Stasera, nella semifinale di Champions League, la «Magica» gioca per riscrivere la storia e anche per alleviare il dolore di chi ancora non ha metabolizzato «un lutto, quella finale lo è ancora», racconta Bonetti, «non ho mai avuto il coraggio di rivedere in tv le immagini». Andò tutto storto, a lui («Rinviai addosso a Tantra credi e propiziai il loro vantaggio, uno scivolone mai accaduto in una carriera intera. Però li riprendemmo subito») e ai compagni, «eravamo giovani e giocare in casa non ci aiutò».
Potrebbe riuscire a farlo se stavolta andasse diversamente?
«No spero con tutto il cuore che vinca la Roma, ma quel dolore resterà per sempre. Nel 1992 ci riprovai con la Sampdoria, in finale contro il Barcellona rimasi in panchina e giocò mio fratello Ivano. Al- serata disgraziata: Koeman ci castigò ai supplementari».
Sarà forse stato un segno del destino riproporre ora quel duello?
«Tutto può essere ma ci credo poco. Di Francesco però può farcela, la sua squadra ha giocato una Champions di grande intelligenza. Anche se, nella mia epoca, la coppa dalle grandi orecchie era riservata solo a chi vinceva il campionato. E quel Liverpool era più forte rispetto ad oggi».
Cosa cambierebbe, 34 anni dopo, per vincere quella finale?

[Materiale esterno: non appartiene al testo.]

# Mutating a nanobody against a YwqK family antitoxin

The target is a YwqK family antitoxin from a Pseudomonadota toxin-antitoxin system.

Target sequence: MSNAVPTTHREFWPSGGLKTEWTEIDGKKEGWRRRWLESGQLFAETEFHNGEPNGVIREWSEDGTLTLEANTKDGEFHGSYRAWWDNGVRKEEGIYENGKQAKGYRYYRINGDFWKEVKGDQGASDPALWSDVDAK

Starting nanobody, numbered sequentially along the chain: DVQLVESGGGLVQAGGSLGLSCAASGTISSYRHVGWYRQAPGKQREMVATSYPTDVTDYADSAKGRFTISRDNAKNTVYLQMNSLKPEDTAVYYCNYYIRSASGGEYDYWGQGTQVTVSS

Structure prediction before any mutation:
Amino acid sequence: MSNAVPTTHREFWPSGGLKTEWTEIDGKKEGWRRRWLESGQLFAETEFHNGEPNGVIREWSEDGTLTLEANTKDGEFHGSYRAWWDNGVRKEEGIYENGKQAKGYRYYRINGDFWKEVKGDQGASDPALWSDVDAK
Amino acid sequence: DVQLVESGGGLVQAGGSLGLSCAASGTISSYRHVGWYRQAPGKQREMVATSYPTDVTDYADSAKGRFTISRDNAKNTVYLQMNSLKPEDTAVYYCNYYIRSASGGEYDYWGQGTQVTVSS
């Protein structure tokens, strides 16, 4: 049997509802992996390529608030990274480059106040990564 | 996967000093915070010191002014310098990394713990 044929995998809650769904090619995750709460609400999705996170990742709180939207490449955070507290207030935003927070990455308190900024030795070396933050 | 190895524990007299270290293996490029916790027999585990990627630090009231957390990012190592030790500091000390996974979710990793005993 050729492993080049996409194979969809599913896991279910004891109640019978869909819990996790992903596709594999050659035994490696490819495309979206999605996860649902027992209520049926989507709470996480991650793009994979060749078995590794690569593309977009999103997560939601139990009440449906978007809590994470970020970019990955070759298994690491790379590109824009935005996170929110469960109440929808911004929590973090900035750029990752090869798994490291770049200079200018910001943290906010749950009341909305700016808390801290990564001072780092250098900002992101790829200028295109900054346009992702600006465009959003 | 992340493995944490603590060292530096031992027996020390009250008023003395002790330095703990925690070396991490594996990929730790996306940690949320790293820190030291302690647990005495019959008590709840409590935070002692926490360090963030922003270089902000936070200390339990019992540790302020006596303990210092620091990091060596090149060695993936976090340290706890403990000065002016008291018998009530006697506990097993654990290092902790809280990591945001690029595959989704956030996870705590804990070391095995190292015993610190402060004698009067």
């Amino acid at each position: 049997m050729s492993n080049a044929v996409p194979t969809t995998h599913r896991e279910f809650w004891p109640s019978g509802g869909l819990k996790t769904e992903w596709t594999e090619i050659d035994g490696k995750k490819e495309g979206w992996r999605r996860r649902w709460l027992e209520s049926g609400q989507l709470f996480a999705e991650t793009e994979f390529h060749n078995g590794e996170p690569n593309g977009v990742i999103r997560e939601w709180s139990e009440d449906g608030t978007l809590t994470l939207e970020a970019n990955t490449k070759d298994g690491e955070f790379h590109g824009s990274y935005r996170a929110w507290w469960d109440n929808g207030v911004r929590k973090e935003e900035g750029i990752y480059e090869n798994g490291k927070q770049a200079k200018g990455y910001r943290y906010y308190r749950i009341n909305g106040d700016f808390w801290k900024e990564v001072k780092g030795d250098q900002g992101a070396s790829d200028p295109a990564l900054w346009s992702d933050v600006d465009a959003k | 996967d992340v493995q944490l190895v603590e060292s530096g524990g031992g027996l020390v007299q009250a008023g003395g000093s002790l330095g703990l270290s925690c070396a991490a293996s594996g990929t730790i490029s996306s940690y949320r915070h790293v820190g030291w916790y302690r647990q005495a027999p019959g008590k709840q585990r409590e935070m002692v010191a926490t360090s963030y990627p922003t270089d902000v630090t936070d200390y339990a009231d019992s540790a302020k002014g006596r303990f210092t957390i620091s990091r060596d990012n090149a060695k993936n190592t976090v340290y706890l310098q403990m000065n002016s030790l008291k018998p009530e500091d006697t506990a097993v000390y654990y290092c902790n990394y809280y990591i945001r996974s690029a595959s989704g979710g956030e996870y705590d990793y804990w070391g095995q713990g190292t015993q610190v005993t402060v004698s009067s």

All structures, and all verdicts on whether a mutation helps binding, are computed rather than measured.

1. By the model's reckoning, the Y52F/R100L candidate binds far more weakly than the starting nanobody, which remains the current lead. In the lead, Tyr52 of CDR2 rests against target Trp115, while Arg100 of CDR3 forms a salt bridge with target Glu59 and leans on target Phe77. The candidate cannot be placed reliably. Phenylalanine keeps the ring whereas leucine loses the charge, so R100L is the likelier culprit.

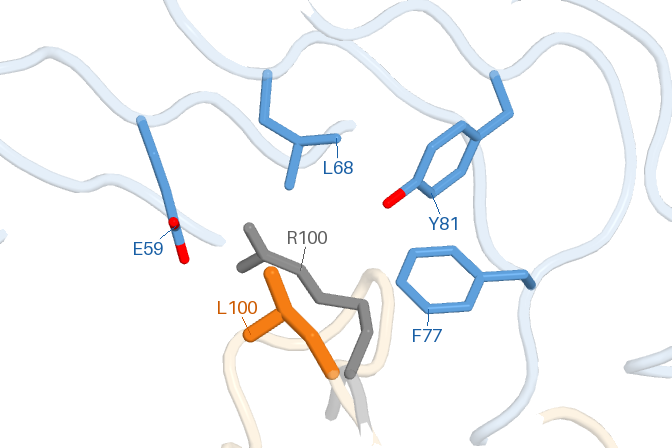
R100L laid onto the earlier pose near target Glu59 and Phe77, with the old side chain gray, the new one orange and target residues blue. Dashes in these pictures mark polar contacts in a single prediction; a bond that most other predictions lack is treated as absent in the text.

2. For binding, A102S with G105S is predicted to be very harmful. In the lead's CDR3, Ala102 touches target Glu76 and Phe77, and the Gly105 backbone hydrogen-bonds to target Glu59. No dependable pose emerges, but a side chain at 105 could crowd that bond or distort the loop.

«Avremmo dovuto avere Cerezo e Falcao dal dischetto: uno era uscito nei supplementari, l’altro non stava bene e chiese di non calciare. Fu sbagliato l’avvicinamento all’evento: a campionato finito, andammo in ritiro in montagna due settimane e, al ritorno, ci allenammo a porte chiuse. Una quarantena che ci paralizzò all’Olimpico, sarebbe stato preferibile farsi trascinare dall’entusiasmo della città anche alla vigilia». Di Francesco se lo appunti per il ritorno, potrebbe servirgli.